Tokoh politik Sidarto Danusubroto dalam keterangan yang diterima Sabtu (17/10/2020) menilai, UU Cipta Kerja, telah diakui Bank Dunia sebagai terobosan besar untuk mengakselerasi ekonomi. “Substansi UU ini diakui Bank Dunia, dan dibutuhkan sebagai terobosan memajukan ekonomi. UU Cipta Kerja ini juga merampingkan birokrasi perizinan, mafia ini telah lama ada dalam kehidupan ekonomi, menjadi parasit,” ujar Sidarto, dalam dialog obrolan santai bertema Omnibus Law dan Covid-19, Jumat malam (16/10/2020).

Menurut Sidarto, UU Cipta Kerja sebagai terobosan ampuh untuk mengundang investasi Hanya saja, berbagai hal positif itu justru tertutupi hoax, digerakkan oleh kelompok yang tak ingin birokrasi makin efisien serta kepentingan politik jangka pendek yang merugikan kepentingan publik yang lebih besar. “Hoax telah menjungkirbalikkan materi UU Cipta Kerja, tanpa membaca mengetahui isi, mereka asal menolak,” kata anggota Dewan Pertimbangan Presiden (Wantimpres) ini.

Antropolog Kartini Sjahrir menambahkan, nilai positif UU Cipta Kerja tidak masuk ke publik, karena kultur masyarakat yang masih lebih percaya hoax. Selain itu, publik belum sampai pada tahap literasi dan tahap tradisi oral dimana setiap tuntutan disampaikan melalui jalur formal maupun informal leader.

READ  Menag: Covid-19 Tidak Boleh Kurangi Kegembiraan Kita Rayakan Idul Fitri

Di sisi lain, kata dia, dalam UU Cipta Kerja ada berbagai kepentingan politik, terutama kelompok yang anti terobosan Jokowi. Mereka punya motif jangka pendek sehingga memutar balik cerita. Padahal dalam UU Cipta Kerja, ada poin penting dimana sektor usaha kecil menengah (UKM) makin dimudahkan, dari sisi perizinan. Bahwa UU Cipta Kerja tak sempurna, ada kekurangan, bisa diperbaiki di aturan turunan.

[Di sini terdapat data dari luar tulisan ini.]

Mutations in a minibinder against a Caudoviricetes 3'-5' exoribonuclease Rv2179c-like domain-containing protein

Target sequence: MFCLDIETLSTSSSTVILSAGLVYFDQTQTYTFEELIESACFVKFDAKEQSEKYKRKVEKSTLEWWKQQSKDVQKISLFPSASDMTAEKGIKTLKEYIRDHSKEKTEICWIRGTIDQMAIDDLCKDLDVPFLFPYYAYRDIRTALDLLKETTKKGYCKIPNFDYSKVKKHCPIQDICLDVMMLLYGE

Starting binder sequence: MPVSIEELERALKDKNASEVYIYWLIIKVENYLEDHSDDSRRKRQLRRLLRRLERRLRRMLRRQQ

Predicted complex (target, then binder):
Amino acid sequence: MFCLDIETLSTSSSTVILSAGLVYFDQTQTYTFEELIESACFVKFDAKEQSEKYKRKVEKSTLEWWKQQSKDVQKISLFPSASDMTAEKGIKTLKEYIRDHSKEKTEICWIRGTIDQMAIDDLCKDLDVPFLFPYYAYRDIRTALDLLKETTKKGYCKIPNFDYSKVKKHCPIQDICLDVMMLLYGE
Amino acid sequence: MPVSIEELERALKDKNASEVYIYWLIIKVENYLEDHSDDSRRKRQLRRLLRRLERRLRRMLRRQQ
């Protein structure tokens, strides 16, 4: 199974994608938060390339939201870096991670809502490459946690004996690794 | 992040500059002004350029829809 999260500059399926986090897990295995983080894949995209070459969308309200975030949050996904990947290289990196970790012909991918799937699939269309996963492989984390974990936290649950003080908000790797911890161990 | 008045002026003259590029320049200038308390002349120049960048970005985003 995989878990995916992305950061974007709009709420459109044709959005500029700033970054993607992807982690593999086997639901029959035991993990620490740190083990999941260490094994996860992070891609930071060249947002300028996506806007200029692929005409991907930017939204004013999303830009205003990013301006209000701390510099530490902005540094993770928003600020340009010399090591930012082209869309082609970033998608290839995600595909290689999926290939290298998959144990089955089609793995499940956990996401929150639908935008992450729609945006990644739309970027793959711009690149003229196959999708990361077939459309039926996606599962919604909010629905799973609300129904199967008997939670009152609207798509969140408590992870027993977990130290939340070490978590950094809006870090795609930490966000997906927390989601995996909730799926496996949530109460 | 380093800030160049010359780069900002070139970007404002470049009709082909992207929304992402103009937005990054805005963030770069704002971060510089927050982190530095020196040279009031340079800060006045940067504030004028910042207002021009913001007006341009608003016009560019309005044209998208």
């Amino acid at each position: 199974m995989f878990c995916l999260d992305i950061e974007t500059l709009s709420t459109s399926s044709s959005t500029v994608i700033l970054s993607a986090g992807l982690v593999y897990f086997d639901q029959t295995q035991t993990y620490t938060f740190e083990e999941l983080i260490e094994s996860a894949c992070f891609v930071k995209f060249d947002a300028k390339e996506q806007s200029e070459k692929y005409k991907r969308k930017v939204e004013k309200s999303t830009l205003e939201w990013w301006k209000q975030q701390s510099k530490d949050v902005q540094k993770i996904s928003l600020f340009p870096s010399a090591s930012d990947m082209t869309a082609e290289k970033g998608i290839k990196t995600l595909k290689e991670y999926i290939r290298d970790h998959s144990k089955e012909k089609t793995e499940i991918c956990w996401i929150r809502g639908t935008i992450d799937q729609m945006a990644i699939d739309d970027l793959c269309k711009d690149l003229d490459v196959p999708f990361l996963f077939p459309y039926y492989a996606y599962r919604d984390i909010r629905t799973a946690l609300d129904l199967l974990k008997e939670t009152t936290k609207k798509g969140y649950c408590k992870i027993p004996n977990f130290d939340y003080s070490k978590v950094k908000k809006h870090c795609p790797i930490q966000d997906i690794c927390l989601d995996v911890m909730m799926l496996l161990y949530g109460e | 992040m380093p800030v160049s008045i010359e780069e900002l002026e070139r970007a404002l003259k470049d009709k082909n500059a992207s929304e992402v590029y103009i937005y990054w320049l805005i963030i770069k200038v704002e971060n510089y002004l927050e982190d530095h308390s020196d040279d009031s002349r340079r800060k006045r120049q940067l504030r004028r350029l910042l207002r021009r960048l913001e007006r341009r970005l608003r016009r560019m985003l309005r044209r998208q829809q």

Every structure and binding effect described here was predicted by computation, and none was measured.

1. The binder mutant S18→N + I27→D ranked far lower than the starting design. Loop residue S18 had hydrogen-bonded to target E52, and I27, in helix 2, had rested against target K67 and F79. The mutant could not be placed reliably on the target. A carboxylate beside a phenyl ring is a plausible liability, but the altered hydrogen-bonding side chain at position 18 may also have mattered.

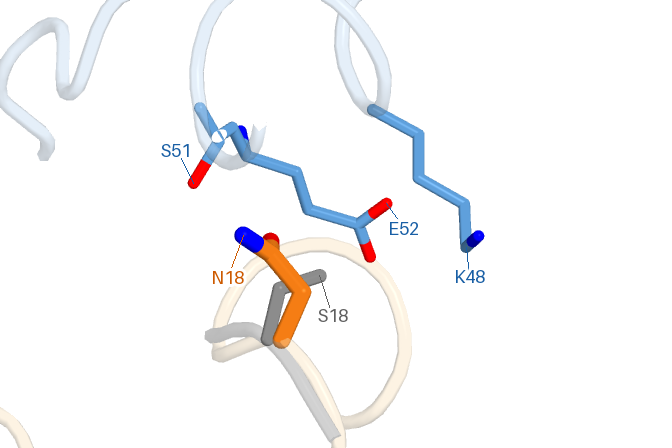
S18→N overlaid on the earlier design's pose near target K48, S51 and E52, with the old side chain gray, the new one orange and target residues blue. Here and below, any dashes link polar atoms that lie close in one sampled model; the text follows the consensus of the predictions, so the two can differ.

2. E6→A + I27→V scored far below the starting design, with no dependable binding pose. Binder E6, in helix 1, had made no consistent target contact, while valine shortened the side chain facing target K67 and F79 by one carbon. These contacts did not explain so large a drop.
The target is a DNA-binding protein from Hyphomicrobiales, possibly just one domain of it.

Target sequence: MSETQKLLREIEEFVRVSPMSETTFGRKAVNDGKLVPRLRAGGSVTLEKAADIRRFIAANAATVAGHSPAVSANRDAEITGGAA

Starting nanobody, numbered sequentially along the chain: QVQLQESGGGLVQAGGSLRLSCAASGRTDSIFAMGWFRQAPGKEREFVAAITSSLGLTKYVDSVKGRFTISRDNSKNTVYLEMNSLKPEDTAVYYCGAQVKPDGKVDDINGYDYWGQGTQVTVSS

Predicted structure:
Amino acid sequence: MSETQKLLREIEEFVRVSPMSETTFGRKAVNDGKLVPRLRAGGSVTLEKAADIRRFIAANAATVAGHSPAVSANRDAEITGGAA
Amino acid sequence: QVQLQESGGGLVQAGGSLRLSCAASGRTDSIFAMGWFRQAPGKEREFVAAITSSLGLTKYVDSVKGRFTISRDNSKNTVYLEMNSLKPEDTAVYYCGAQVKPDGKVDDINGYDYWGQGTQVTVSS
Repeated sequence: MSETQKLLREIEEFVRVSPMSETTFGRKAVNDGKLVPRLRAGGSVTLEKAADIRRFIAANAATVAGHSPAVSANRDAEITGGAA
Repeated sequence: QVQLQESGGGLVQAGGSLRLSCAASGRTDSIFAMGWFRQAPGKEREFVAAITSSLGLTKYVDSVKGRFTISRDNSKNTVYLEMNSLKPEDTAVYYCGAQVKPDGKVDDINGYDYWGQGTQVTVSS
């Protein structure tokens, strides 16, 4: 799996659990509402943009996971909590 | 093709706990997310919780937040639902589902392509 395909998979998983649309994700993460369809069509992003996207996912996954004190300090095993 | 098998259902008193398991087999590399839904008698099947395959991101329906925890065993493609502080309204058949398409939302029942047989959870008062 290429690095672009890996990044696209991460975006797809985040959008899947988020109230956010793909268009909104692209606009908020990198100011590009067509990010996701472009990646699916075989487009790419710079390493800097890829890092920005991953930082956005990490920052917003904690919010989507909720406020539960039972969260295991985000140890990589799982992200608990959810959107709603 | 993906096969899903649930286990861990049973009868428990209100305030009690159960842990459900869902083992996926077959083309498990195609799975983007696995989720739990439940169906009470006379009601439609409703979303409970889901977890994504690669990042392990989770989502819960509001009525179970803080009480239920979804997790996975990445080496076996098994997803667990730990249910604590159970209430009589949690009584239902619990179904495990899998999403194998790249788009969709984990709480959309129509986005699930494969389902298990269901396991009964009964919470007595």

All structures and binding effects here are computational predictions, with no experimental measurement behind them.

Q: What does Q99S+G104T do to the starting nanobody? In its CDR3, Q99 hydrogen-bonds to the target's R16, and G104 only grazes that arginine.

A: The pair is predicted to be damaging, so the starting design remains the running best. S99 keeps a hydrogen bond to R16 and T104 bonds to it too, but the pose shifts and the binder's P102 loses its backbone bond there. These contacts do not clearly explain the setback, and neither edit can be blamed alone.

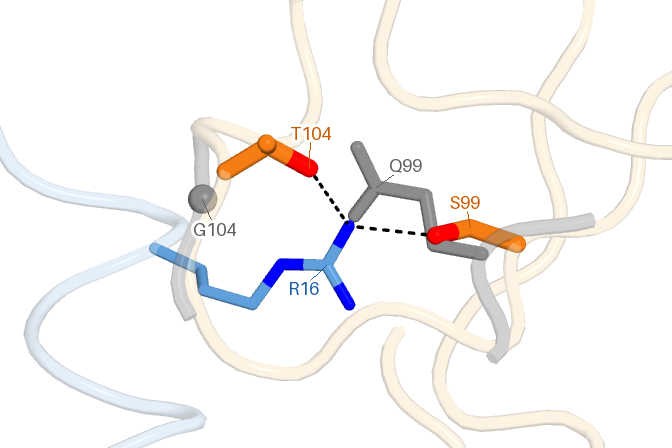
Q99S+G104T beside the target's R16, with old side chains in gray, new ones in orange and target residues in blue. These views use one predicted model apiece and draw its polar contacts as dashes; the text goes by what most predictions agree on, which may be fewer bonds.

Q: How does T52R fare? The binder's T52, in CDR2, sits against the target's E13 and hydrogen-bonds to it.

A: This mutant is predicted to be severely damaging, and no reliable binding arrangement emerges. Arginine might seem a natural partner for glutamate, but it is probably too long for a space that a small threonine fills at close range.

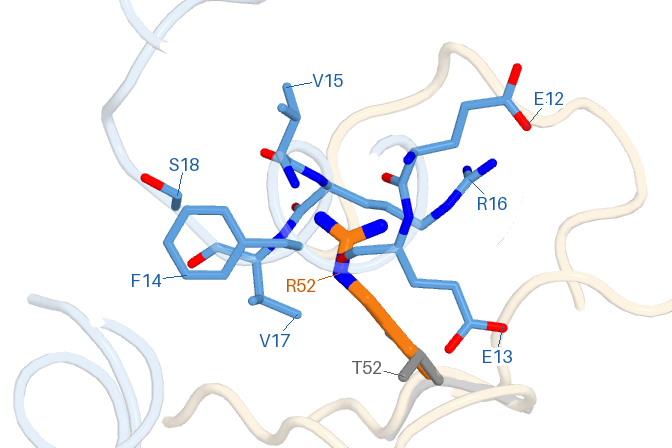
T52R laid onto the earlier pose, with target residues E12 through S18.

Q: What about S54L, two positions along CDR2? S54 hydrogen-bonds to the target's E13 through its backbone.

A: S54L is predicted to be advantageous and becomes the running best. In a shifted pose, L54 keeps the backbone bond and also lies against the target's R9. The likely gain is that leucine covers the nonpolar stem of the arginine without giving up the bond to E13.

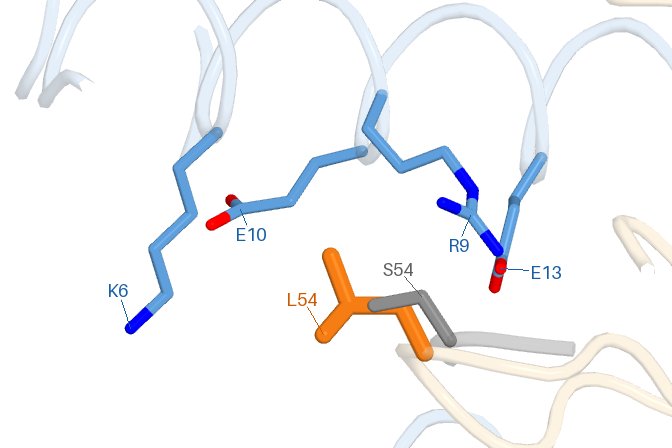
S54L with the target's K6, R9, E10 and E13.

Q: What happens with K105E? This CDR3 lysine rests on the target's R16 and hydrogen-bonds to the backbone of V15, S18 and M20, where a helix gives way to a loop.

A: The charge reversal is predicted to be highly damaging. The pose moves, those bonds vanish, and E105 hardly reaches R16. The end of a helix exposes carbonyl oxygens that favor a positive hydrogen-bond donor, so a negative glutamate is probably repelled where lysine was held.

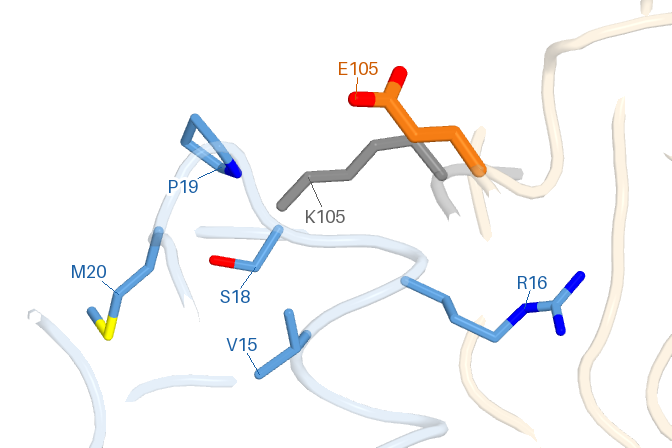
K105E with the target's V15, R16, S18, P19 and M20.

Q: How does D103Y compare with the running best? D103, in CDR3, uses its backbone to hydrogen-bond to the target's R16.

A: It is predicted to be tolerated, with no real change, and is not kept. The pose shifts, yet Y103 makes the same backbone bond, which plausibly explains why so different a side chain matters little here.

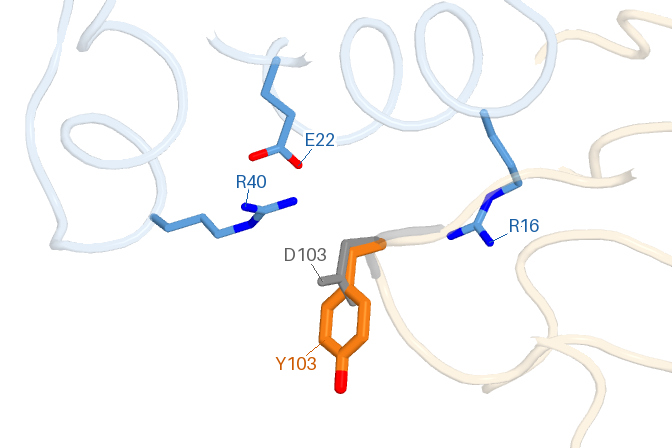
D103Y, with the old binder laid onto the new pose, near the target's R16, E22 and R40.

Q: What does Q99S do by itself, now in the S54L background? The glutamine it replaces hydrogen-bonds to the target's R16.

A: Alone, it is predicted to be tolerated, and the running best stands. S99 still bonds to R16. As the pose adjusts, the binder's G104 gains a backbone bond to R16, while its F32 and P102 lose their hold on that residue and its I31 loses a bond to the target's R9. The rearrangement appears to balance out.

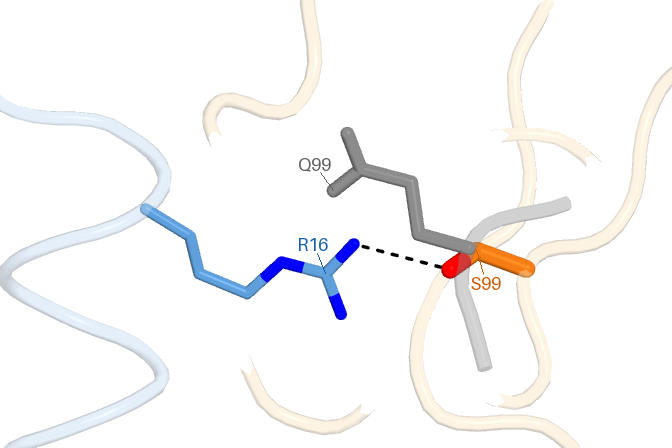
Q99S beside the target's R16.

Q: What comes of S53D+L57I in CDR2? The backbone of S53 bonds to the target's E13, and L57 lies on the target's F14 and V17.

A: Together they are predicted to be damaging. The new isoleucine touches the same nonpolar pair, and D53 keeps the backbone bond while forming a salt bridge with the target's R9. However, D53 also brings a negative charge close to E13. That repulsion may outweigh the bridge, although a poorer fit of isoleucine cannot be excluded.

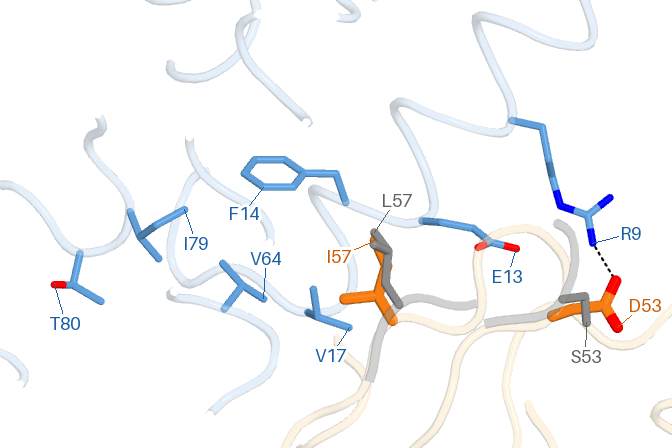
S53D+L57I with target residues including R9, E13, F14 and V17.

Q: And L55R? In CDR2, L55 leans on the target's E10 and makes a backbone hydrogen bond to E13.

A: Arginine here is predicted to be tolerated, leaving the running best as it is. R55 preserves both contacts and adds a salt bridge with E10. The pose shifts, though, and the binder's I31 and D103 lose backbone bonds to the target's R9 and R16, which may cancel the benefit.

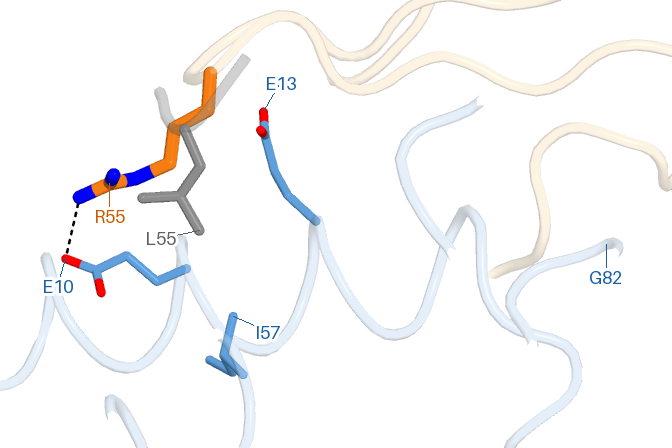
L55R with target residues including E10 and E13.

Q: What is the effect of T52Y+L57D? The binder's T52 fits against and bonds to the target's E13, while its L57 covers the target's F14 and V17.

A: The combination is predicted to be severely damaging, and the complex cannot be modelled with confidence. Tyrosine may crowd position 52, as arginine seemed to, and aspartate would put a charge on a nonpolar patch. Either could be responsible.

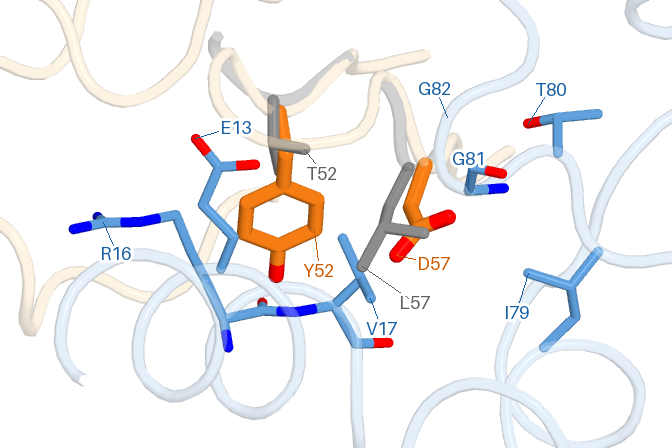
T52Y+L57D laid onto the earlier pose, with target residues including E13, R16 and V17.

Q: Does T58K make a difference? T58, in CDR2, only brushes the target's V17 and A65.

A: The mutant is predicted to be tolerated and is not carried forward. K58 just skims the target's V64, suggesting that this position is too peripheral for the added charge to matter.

Pakar Teknologi Informasi Marsudi Wahyu Kisworo menilai, UU Cipta Kerja sejatinya memberi kesempatan kepada masyarakat untuk menjadi pengusaha karena berbagai aturan terutama perizinan menjadi lebih ringkas. “Hal ini perlu diketahui masyakat luas, sampaikan melalui berbagai instrumen informasi,” ujar Marsudi.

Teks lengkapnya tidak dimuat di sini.